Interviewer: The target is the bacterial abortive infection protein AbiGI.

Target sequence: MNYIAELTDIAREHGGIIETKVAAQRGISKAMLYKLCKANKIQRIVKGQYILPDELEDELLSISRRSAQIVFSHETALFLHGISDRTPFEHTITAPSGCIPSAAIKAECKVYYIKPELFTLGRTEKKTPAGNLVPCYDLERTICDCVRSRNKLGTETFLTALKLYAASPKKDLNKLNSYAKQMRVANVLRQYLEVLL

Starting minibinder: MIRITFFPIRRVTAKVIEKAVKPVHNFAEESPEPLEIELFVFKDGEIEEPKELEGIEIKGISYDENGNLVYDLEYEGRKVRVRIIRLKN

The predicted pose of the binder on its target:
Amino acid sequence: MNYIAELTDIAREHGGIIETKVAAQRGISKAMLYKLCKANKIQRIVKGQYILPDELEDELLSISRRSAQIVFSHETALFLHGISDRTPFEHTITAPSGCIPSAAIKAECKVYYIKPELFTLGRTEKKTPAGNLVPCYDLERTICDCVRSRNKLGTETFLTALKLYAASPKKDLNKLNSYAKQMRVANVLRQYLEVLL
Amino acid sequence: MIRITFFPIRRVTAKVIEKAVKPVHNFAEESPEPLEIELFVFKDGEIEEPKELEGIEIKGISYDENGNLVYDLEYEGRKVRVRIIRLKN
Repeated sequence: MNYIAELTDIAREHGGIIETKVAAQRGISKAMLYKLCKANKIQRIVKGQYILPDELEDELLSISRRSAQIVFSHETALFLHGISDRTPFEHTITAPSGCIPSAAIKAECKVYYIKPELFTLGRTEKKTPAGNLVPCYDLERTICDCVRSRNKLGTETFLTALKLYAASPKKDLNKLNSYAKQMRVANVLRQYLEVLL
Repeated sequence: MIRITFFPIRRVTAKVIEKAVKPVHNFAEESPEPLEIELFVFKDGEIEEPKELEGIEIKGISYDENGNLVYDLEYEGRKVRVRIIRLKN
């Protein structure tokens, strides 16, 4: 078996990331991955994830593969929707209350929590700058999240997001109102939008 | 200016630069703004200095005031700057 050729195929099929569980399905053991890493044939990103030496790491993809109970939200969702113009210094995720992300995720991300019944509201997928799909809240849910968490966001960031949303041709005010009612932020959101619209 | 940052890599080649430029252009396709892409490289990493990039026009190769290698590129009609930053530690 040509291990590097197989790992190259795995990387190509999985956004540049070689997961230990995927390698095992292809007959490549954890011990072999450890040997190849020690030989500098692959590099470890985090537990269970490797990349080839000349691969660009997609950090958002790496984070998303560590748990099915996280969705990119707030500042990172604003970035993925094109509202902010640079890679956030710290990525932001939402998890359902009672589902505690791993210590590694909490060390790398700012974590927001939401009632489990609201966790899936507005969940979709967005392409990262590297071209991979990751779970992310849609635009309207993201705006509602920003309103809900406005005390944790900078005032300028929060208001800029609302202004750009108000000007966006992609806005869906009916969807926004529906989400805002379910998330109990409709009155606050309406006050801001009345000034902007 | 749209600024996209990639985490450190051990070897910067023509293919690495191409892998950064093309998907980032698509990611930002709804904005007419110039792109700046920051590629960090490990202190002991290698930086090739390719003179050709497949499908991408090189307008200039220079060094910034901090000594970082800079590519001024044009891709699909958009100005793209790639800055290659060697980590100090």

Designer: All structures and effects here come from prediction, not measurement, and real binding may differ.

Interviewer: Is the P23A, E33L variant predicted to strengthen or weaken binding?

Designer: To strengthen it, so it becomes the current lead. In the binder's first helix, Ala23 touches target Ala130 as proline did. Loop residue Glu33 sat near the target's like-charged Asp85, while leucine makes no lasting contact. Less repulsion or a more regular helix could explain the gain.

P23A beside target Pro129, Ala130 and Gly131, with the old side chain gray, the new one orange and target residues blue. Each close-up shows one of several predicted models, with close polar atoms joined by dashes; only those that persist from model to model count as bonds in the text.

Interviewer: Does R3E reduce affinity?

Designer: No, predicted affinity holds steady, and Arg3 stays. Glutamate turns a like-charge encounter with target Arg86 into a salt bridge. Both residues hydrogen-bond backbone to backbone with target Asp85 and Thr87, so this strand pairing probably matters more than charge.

━━━━━━━━━━━━━━━━

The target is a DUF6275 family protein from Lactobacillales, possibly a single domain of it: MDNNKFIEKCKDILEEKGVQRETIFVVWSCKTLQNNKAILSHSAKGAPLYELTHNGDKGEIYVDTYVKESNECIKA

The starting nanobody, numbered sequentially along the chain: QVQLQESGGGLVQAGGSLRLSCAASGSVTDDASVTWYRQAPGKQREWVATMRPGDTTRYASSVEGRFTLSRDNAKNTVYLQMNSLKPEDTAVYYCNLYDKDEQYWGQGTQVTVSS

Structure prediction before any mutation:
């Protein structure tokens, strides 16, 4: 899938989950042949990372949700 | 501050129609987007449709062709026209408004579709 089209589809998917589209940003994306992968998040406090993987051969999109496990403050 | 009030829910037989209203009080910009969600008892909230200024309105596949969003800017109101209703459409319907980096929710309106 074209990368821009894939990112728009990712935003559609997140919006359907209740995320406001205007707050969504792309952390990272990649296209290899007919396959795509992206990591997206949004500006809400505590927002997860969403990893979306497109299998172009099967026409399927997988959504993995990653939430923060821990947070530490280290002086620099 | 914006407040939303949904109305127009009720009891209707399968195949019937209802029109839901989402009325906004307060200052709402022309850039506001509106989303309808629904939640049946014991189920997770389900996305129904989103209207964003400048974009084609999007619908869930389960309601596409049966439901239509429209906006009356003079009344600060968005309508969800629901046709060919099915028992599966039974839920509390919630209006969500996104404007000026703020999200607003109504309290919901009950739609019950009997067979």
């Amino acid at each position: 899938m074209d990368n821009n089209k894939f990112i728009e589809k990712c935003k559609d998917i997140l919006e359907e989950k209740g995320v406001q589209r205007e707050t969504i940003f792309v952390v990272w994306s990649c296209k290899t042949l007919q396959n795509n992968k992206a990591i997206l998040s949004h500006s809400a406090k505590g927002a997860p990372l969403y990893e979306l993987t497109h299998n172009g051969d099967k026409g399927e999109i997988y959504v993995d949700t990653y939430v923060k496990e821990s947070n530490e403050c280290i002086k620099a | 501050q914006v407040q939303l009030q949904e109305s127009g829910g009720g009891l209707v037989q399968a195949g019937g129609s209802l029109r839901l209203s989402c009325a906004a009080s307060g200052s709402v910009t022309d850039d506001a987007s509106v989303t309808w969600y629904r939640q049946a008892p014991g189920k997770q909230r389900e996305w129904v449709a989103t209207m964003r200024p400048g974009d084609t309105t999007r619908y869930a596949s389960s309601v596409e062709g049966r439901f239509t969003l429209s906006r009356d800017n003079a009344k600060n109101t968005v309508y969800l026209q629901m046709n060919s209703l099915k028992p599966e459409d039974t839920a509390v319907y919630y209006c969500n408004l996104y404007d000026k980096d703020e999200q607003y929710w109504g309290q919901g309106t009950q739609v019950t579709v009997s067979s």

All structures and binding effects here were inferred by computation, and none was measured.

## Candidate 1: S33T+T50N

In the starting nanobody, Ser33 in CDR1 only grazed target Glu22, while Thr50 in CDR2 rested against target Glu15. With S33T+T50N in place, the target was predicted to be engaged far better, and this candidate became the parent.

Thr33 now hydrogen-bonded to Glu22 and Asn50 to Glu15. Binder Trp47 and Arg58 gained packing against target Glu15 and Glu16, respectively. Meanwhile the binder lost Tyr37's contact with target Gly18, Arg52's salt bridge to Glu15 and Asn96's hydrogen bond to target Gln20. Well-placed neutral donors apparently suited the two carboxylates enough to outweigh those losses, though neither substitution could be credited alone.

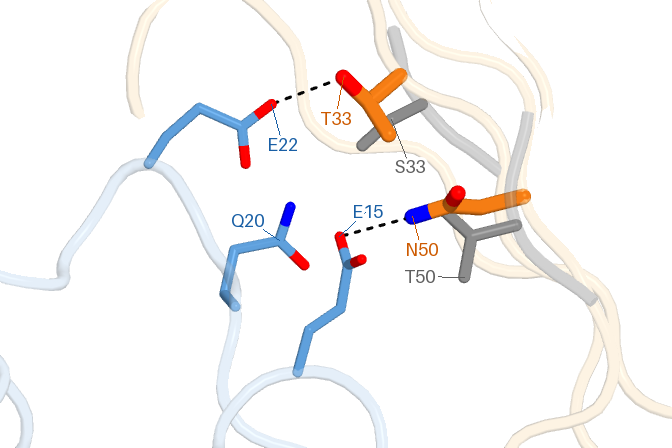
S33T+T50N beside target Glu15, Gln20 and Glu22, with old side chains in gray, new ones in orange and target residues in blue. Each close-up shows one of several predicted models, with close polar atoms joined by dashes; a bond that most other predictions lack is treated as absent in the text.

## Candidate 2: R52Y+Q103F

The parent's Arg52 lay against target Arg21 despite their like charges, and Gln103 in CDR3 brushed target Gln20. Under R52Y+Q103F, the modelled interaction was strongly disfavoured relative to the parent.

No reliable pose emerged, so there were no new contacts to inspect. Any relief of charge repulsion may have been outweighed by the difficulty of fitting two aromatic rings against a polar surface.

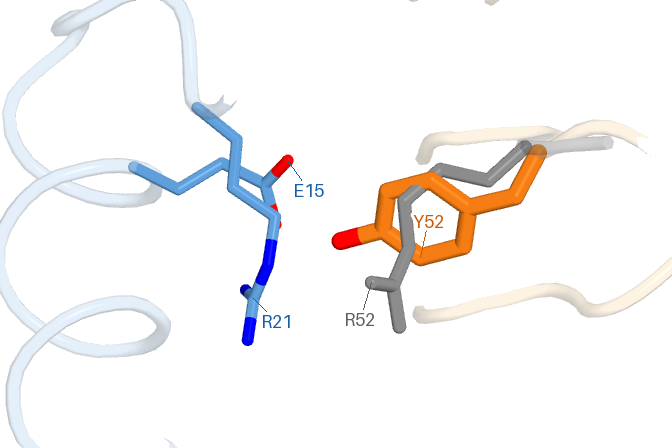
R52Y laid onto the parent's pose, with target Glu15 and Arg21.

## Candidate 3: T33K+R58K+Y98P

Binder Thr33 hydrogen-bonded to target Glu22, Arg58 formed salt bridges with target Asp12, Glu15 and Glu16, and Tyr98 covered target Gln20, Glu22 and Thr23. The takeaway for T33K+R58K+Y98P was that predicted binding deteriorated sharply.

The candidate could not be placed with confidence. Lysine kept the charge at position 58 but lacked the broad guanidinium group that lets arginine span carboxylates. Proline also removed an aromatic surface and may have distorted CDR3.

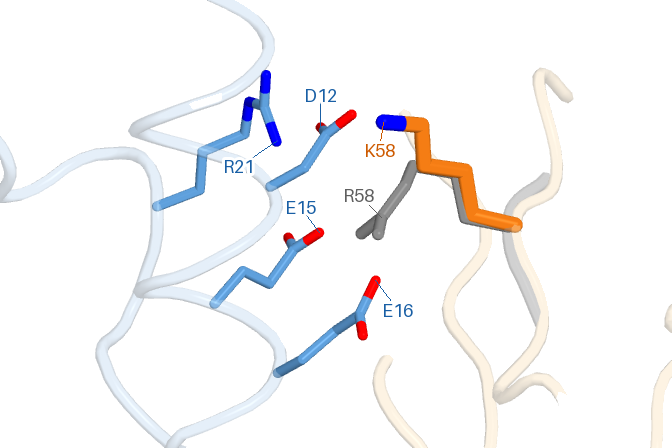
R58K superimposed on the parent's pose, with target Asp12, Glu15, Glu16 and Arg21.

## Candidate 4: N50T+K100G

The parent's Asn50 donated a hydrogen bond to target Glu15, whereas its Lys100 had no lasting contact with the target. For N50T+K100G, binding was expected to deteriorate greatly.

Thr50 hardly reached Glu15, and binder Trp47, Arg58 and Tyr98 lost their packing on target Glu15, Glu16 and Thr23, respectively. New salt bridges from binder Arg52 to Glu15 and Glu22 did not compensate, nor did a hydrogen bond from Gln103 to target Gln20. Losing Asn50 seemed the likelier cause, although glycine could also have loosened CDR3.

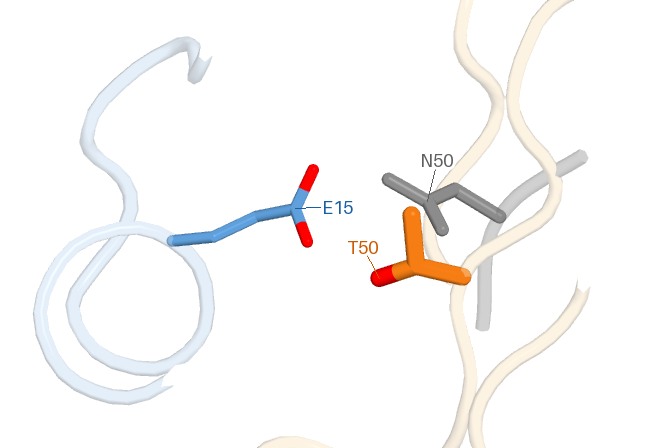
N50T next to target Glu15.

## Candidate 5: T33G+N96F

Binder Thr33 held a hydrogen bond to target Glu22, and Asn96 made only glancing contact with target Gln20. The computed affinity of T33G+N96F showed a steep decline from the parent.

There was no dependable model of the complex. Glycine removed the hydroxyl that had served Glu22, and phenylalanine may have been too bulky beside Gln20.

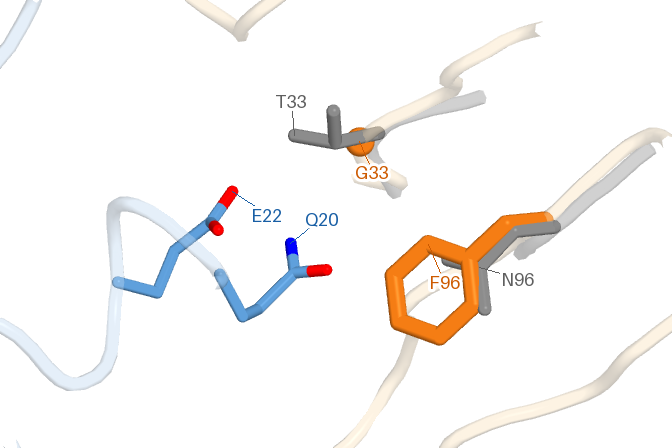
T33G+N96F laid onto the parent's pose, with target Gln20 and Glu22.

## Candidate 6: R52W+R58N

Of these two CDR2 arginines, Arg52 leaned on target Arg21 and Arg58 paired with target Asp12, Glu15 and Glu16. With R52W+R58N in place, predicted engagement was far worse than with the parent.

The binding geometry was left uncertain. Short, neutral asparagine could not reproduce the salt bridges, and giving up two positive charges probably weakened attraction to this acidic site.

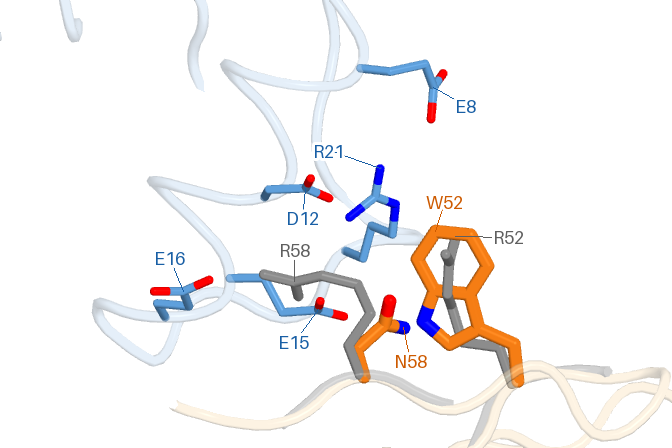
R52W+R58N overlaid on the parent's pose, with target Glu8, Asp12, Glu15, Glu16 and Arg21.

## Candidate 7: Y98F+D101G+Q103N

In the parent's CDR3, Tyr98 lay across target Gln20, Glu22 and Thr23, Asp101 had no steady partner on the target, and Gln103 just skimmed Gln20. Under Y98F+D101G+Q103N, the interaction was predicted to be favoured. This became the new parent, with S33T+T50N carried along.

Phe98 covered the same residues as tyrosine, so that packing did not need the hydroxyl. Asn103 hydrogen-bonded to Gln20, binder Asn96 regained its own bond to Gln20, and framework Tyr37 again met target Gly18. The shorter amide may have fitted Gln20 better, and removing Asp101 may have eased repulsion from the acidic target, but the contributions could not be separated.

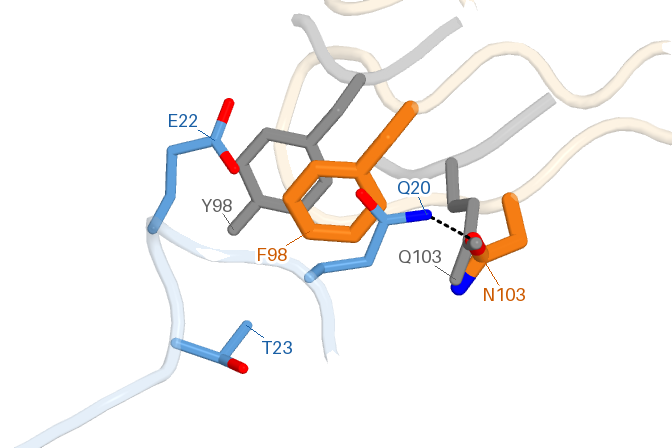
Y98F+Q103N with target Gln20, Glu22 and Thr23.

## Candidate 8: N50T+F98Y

━━━━━━━━━━━━━━━━

Requirement = The stretch of entries above that starts with the line containing "The target is a" and goes on through the line containing "Structure prediction before" is to be transcribed exactly, and no other line is to be transcribed.

Your response =
The target is a DUF6275 family protein from Lactobacillales, possibly a single domain of it: MDNNKFIEKCKDILEEKGVQRETIFVVWSCKTLQNNKAILSHSAKGAPLYELTHNGDKGEIYVDTYVKESNECIKA

The starting nanobody, numbered sequentially along the chain: QVQLQESGGGLVQAGGSLRLSCAASGSVTDDASVTWYRQAPGKQREWVATMRPGDTTRYASSVEGRFTLSRDNAKNTVYLQMNSLKPEDTAVYYCNLYDKDEQYWGQGTQVTVSS

Structure prediction before any mutation:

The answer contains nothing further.